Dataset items
• • •

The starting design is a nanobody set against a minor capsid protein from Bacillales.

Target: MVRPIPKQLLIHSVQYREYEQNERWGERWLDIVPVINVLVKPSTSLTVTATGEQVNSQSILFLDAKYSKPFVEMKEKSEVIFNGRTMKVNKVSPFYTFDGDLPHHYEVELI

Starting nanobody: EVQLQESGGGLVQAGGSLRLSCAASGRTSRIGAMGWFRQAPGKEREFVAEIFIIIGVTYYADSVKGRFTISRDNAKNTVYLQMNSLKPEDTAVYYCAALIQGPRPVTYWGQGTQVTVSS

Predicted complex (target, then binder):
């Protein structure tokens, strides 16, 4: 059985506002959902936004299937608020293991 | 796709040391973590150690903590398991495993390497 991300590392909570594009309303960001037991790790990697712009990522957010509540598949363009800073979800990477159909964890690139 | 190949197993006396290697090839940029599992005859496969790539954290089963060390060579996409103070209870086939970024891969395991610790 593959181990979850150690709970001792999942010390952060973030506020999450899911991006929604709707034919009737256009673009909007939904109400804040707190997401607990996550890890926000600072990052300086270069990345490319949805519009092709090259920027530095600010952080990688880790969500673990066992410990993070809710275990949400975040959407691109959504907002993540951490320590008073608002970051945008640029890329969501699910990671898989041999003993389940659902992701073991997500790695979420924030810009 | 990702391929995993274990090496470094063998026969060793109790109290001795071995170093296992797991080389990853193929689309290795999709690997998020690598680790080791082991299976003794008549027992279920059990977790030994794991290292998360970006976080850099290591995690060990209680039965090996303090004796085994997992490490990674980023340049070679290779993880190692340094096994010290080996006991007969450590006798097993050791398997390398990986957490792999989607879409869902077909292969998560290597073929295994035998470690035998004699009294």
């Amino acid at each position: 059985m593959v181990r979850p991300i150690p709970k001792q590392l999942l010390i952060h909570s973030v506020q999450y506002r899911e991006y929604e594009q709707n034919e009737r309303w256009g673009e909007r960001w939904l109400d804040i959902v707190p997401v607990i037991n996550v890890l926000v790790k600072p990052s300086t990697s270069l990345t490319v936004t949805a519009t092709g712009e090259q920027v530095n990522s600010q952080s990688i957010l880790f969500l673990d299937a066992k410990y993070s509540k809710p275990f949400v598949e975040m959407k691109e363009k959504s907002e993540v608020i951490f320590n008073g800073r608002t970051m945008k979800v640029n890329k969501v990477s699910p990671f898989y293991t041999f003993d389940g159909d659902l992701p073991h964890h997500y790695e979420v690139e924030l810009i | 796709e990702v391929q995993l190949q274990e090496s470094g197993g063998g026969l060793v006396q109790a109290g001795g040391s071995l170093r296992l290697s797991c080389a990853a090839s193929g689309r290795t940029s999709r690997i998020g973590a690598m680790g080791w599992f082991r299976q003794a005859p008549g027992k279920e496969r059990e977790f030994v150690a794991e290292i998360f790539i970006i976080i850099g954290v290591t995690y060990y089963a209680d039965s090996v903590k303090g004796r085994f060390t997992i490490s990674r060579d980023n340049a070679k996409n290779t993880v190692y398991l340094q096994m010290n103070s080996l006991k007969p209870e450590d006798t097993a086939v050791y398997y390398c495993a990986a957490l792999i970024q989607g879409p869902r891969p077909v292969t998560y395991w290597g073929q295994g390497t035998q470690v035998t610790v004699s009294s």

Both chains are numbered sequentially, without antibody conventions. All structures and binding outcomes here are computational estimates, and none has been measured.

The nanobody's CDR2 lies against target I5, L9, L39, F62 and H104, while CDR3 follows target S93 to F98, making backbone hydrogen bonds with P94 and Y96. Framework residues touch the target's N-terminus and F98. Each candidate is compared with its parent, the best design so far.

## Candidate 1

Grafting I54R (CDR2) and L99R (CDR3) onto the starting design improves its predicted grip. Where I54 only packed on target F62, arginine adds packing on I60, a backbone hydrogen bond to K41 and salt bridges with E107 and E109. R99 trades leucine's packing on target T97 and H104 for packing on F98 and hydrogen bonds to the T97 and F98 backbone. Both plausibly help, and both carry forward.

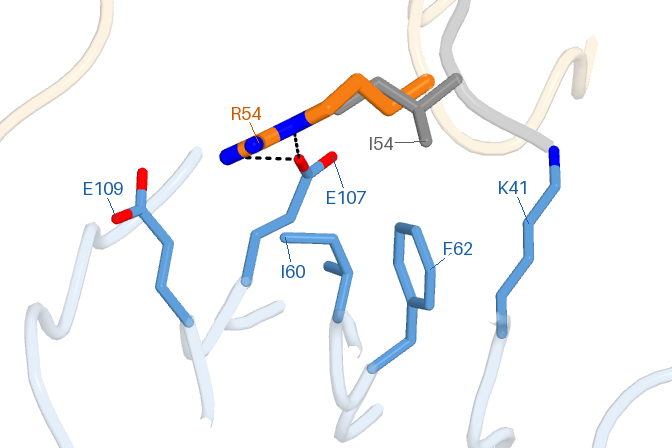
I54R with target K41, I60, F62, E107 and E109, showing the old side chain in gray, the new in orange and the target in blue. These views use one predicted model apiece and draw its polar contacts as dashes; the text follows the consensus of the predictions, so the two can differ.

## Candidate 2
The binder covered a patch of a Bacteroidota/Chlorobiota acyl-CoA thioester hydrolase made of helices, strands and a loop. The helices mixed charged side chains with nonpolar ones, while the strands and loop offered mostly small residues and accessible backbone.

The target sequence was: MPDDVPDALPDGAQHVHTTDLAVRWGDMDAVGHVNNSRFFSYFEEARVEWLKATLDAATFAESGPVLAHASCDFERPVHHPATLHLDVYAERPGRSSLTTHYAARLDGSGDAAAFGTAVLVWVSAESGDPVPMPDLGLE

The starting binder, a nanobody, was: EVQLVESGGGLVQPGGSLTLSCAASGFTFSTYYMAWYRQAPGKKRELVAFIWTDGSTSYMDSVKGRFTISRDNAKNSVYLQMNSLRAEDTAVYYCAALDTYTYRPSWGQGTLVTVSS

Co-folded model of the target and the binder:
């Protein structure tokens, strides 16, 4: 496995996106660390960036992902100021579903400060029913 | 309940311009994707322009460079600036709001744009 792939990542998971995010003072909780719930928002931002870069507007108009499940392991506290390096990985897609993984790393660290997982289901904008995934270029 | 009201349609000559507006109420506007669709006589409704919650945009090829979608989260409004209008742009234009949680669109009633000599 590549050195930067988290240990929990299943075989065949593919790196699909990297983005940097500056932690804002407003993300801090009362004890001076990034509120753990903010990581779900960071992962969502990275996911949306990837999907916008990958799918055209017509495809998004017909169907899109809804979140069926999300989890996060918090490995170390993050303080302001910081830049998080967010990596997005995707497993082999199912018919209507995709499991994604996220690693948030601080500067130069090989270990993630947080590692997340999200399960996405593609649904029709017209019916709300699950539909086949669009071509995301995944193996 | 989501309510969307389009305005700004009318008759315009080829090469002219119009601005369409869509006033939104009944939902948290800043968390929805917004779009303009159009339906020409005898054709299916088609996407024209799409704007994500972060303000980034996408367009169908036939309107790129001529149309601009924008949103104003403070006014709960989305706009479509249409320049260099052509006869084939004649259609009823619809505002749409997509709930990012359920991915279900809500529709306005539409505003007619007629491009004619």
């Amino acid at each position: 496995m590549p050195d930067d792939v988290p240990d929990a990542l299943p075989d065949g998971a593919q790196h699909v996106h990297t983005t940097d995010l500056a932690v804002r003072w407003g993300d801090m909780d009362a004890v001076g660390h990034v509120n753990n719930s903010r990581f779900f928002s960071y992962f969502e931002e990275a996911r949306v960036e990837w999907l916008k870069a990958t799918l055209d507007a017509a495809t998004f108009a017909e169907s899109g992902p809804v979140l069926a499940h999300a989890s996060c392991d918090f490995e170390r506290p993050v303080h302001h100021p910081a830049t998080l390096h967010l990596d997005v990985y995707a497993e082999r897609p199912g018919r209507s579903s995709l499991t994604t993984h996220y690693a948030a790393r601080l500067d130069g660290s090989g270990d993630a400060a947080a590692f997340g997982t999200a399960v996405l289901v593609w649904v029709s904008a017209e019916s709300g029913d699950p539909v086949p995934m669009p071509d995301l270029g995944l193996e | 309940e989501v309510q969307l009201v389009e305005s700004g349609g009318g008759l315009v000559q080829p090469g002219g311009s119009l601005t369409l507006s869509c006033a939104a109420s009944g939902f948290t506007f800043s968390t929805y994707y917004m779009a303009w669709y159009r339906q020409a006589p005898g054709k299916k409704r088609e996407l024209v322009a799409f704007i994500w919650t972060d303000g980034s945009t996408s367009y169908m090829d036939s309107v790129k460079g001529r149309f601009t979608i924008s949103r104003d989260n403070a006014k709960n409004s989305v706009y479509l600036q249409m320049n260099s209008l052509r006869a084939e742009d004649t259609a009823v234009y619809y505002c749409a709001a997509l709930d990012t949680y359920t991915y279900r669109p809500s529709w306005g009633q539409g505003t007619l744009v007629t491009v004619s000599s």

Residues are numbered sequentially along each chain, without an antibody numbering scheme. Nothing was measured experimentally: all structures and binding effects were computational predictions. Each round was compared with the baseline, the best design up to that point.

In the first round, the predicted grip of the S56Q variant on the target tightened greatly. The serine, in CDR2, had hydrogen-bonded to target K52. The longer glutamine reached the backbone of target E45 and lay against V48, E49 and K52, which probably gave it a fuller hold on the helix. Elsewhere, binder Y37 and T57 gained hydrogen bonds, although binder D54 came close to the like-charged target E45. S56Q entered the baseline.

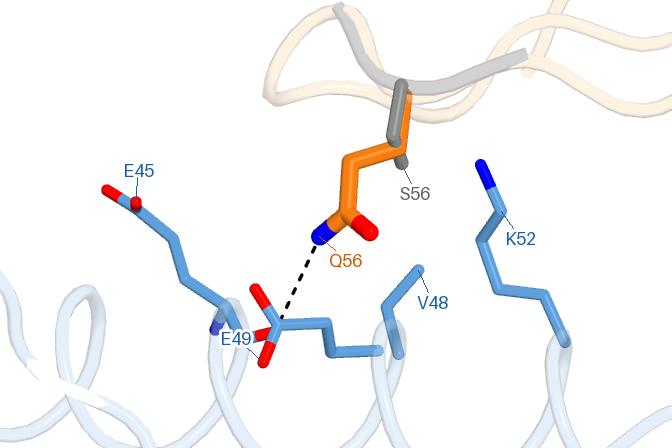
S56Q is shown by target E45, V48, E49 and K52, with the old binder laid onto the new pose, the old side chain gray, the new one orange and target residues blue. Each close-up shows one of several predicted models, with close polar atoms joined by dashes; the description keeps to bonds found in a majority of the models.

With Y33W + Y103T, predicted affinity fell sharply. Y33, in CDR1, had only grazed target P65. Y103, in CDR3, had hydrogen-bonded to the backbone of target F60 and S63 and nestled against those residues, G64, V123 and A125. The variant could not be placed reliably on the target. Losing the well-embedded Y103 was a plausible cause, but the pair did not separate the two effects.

• • •

### WORK ORDER
Begin at the first line of the records above and restate each line word for word, stopping after the line with "Predicted complex (target, then".

### YOUR RESPONSE
The starting design is a nanobody set against a minor capsid protein from Bacillales.

Target: MVRPIPKQLLIHSVQYREYEQNERWGERWLDIVPVINVLVKPSTSLTVTATGEQVNSQSILFLDAKYSKPFVEMKEKSEVIFNGRTMKVNKVSPFYTFDGDLPHHYEVELI

Starting nanobody: EVQLQESGGGLVQAGGSLRLSCAASGRTSRIGAMGWFRQAPGKEREFVAEIFIIIGVTYYADSVKGRFTISRDNAKNTVYLQMNSLKPEDTAVYYCAALIQGPRPVTYWGQGTQVTVSS

Predicted complex (target, then binder):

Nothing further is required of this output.